Dean gave out a huff and stood with his body turned away from me, his face in his phone. He was responding to one email or text after another. Once again, I felt ignored as I had for the past few months.
"Give me some time when we get upstairs to take care of what I need to get finished, and then you'll have me all to yourself."
"I'll be over there." I moved to the nearest lounge, sat down and checked my phone. It was as if he didn't even hear me. I could feel tears threatening to fall. His short temper was making me feel as if he didn’t want to be with me. Was there something so wrong with wanting to spend time with the person you love? I checked my email. When I unlocked my phone, the picture of Parker greeted me.
"What are you looking at?" I heard a rough voice demand, and I saw a hand reach out for my phone.

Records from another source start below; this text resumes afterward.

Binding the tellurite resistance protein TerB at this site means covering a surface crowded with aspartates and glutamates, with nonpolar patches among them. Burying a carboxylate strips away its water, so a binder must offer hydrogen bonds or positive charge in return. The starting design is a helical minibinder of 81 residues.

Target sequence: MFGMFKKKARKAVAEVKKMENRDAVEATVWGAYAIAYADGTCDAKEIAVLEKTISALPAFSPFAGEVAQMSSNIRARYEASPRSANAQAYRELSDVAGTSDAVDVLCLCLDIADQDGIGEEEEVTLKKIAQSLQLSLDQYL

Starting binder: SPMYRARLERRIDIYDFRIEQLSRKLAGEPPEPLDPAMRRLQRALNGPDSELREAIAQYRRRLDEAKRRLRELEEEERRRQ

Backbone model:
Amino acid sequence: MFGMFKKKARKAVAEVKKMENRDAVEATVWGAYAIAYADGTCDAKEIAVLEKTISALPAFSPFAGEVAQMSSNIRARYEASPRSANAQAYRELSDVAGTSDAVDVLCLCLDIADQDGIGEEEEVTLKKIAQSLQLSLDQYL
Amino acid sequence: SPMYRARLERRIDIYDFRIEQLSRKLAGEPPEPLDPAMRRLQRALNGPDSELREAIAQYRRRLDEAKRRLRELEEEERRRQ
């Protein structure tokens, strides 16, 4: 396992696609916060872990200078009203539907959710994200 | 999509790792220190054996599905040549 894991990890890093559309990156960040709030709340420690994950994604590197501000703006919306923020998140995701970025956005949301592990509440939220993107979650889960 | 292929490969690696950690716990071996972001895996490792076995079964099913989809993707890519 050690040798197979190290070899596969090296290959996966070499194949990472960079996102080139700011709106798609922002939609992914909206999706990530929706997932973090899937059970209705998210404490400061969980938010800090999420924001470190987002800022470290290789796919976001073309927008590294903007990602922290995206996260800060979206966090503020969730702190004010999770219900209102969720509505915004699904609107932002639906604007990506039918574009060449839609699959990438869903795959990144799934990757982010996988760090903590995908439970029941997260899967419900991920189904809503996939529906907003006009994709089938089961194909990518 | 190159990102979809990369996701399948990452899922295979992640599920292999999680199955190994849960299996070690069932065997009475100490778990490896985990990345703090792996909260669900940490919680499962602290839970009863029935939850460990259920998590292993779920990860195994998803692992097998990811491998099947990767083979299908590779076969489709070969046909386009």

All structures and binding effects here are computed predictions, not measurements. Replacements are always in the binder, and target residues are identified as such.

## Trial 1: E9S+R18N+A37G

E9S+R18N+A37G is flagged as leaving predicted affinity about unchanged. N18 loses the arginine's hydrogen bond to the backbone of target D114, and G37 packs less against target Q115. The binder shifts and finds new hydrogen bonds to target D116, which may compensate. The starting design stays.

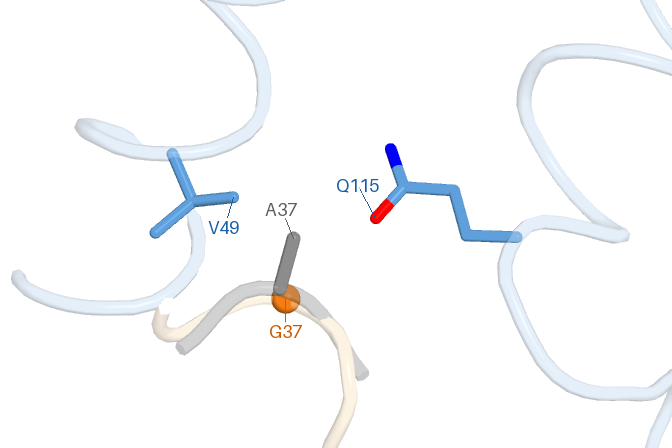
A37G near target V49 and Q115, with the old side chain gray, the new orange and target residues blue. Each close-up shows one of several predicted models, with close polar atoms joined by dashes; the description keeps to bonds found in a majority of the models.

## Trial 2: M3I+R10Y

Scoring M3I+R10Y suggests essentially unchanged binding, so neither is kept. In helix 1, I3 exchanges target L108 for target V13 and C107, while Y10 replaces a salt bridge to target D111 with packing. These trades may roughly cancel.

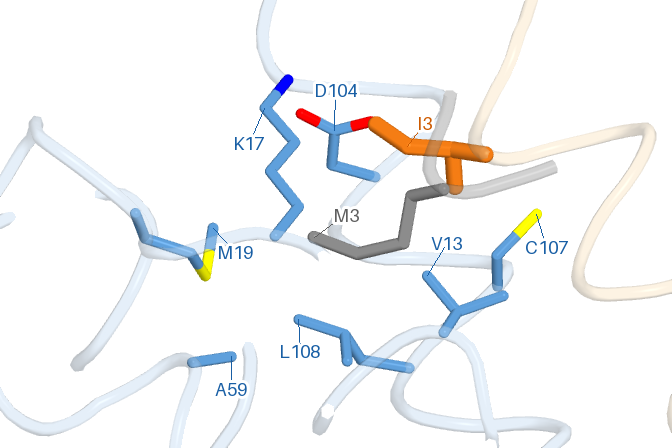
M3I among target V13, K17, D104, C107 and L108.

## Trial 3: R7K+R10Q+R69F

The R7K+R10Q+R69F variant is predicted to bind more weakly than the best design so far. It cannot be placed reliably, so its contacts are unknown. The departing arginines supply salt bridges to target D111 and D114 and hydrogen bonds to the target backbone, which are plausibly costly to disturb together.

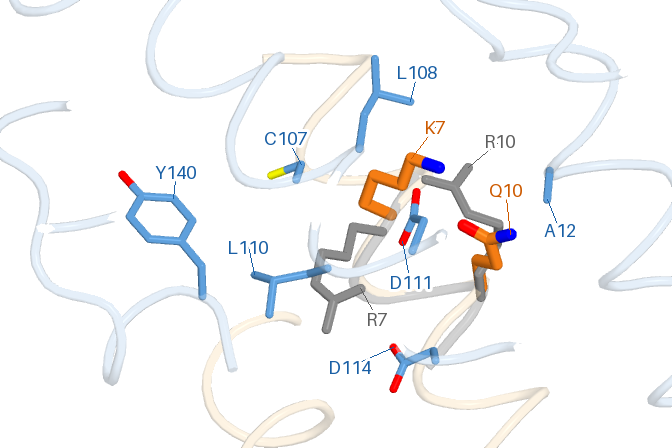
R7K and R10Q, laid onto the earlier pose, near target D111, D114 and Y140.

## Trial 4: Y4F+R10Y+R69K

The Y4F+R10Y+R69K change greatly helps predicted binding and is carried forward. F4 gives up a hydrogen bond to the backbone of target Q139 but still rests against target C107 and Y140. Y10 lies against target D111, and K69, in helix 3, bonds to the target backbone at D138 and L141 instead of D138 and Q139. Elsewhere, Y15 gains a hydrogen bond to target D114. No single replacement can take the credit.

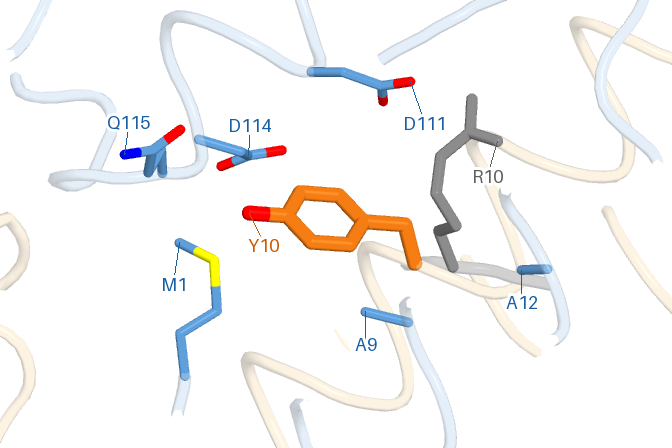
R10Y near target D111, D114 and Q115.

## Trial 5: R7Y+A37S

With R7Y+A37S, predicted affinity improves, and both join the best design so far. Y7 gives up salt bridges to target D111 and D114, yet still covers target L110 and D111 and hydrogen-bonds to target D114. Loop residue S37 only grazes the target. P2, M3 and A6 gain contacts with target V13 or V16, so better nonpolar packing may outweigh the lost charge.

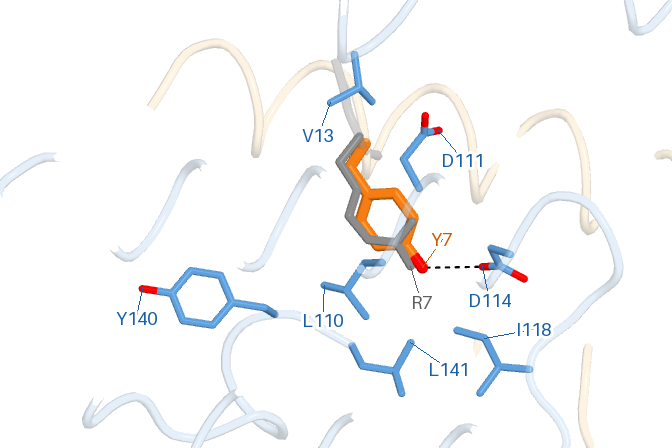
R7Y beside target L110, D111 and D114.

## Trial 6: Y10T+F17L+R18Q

I shoved the phone into my jacket pocket before he could grab it from me. "Nothing, reading an email from work," I lied.
"Let’s go," he demanded.
As soon as we arrived at our suite, Dean shut himself in the bedroom. I sent Elliott a quick message to let him know all was okay and that I would call him tomorrow. Not knowing how long Dean would be, I took my phone and headed into the bathroom. I turned the water on and filled up the Jacuzzi, disrobed, and climbed in. Lying back, I let the water cover my body and the heat soak on in, easing the stress and tension I was feeling.
Dean knocked on the door before opening it and brought in a glass of white wine. "I had room service bring up a bottle." He handed me the glass and sat on the edge of the tub. "Listen, one of the guys from the office is bringing over a couple documents I have to get signed tonight, so I am going to head down and meet him in the lobby. I shouldn't be too long."
Sighing, I took a sip and relaxed back in the water. "Whatever. Close the door please." I had nothing more to say. I could see that work would always come first, and I would always, no matter what, be on the back burner.
Dean glared into my eyes but said nothing. With the attitude I had been giving him, I knew I was pushing my luck. He stood and walked to the door, pulling it shut behind him. When the main door slammed shut, I started to cry. This was not how I pictured the evening going, never mind this relationship.